Yeah a balloon-shaped object w/ retractable three leg landing gear and three occupants. The object shot out a blue flame that knifed into the ground as it rose into the air and shot off at hypersonic speed into the wind coming out of the SW. Yep, that's one impressive balloon, alright! Sorry Tony. The results of thin sample testing of the rocks gathered from beneath where the exhaust went into the ground will be irrefutable.

Zamora never said he saw any kind of landing gear retract from or back into the balloon. He never said he saw a vehicle land. Never said he saw anyone get into or out of the vehicle.. That's your projection.

Let me cut to the chase. I'm not impressed by Bragalia's research. He makes provocative claims, and sounds authoritative, but the end results do not always prove his points. But to be fair, we've invited him to defend his views on The Paracast. He always finds an excuse to say no.

He doesn't want to do podcast interviews. He's never done anybody's as far as I know. It's his decision.

How has this become about Socorro again?
 
The Paracast is, as most of you know, not just another podcast.

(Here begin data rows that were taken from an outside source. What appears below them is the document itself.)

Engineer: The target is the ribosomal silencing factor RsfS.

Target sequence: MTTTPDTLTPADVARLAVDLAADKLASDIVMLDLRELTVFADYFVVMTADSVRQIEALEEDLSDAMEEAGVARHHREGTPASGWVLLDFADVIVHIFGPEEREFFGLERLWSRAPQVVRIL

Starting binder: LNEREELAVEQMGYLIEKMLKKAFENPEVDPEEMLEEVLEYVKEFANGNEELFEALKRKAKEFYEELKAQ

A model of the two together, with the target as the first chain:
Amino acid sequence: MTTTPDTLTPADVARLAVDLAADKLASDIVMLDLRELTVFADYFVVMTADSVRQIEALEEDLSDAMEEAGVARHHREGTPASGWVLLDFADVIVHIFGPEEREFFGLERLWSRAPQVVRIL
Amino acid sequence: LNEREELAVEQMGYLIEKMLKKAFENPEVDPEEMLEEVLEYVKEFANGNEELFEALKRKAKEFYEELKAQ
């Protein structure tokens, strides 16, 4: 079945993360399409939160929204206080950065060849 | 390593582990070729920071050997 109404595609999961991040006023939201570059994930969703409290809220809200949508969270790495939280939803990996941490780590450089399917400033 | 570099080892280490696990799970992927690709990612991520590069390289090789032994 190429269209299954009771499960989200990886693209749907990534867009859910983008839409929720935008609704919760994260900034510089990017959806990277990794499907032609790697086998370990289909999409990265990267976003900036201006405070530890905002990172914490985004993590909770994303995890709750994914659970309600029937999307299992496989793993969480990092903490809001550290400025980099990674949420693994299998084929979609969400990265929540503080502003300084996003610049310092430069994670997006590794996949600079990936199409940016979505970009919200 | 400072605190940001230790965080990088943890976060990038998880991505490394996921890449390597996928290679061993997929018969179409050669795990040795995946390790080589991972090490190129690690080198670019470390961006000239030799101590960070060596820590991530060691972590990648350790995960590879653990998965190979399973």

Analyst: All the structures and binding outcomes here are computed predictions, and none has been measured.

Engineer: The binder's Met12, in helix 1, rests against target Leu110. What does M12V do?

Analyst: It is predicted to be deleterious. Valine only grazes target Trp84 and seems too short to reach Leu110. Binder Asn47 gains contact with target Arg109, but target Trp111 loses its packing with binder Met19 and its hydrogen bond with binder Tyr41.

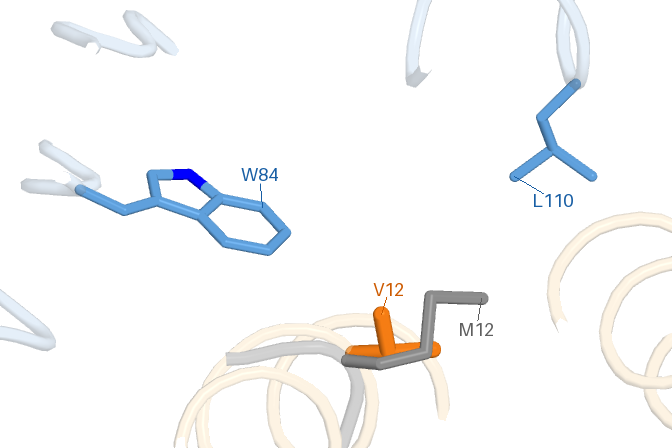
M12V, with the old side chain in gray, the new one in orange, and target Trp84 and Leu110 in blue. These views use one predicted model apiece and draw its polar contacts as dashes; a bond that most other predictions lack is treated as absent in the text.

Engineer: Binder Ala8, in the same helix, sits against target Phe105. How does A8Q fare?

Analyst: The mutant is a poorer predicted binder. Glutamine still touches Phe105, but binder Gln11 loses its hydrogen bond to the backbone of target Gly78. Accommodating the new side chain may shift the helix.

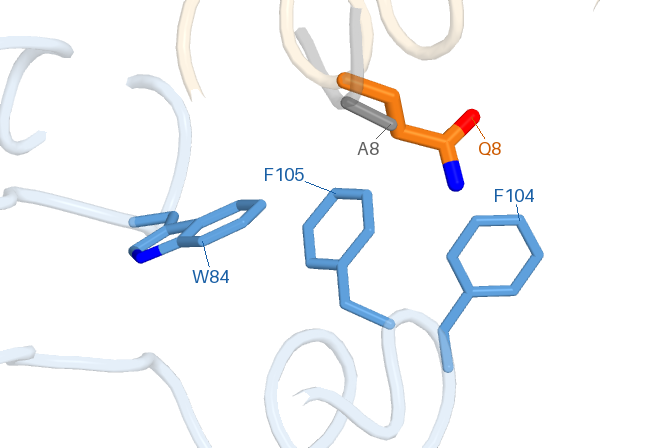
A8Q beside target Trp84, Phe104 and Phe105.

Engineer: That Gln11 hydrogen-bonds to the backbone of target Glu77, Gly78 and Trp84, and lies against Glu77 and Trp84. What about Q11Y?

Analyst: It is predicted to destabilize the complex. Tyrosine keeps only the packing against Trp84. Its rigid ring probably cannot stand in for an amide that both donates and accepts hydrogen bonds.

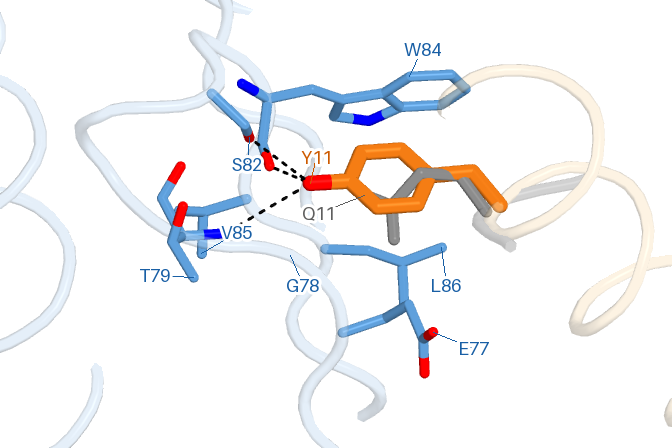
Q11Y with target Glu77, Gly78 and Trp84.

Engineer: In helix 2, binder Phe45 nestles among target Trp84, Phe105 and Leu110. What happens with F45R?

Need I say more?

I like your show and I like your forum. It just seems whenever I post here it becomes about Socorro. I'm the one who found the Colgate/Pauling correspondence and have offered to debate Stanford and anyone else who wants to argue that Socorro was an ET case. Stanford is going to mop the floor with me. Months later . . . I'm still waiting.
 
Are you challenging Stanford to a debate?

And by the way, tell me what great things Bragalia has written and discovered, forgetting the Socorro piece.
 
Are you challenging Stanford to a debate?

And by the way, tell me what great things Bragalia has written and discovered, forgetting the Socorro piece.

I'll happily debate anyone on what I've turned up . . . Socorro, the titanium industry, the White House UFO meeting in 52.

Tony's work on nitinol and its' development and his follow up with Roswell witnesses has been great. He's also turned up new material on a great case in Wanaque, NJ and found documents demonstrating the existence of The Blue Room at Wright-Patterson AFB. I'm sure there's more but that's just off the top of my head.
 
Technically, The Paracast is not a podcast but a network radio show, broadcast on terrestrial radio, that is also available as a podcast. Technically.

We'll the opportunity is there for him to defend himself in a way where he cannot depend on his keyboard to help him.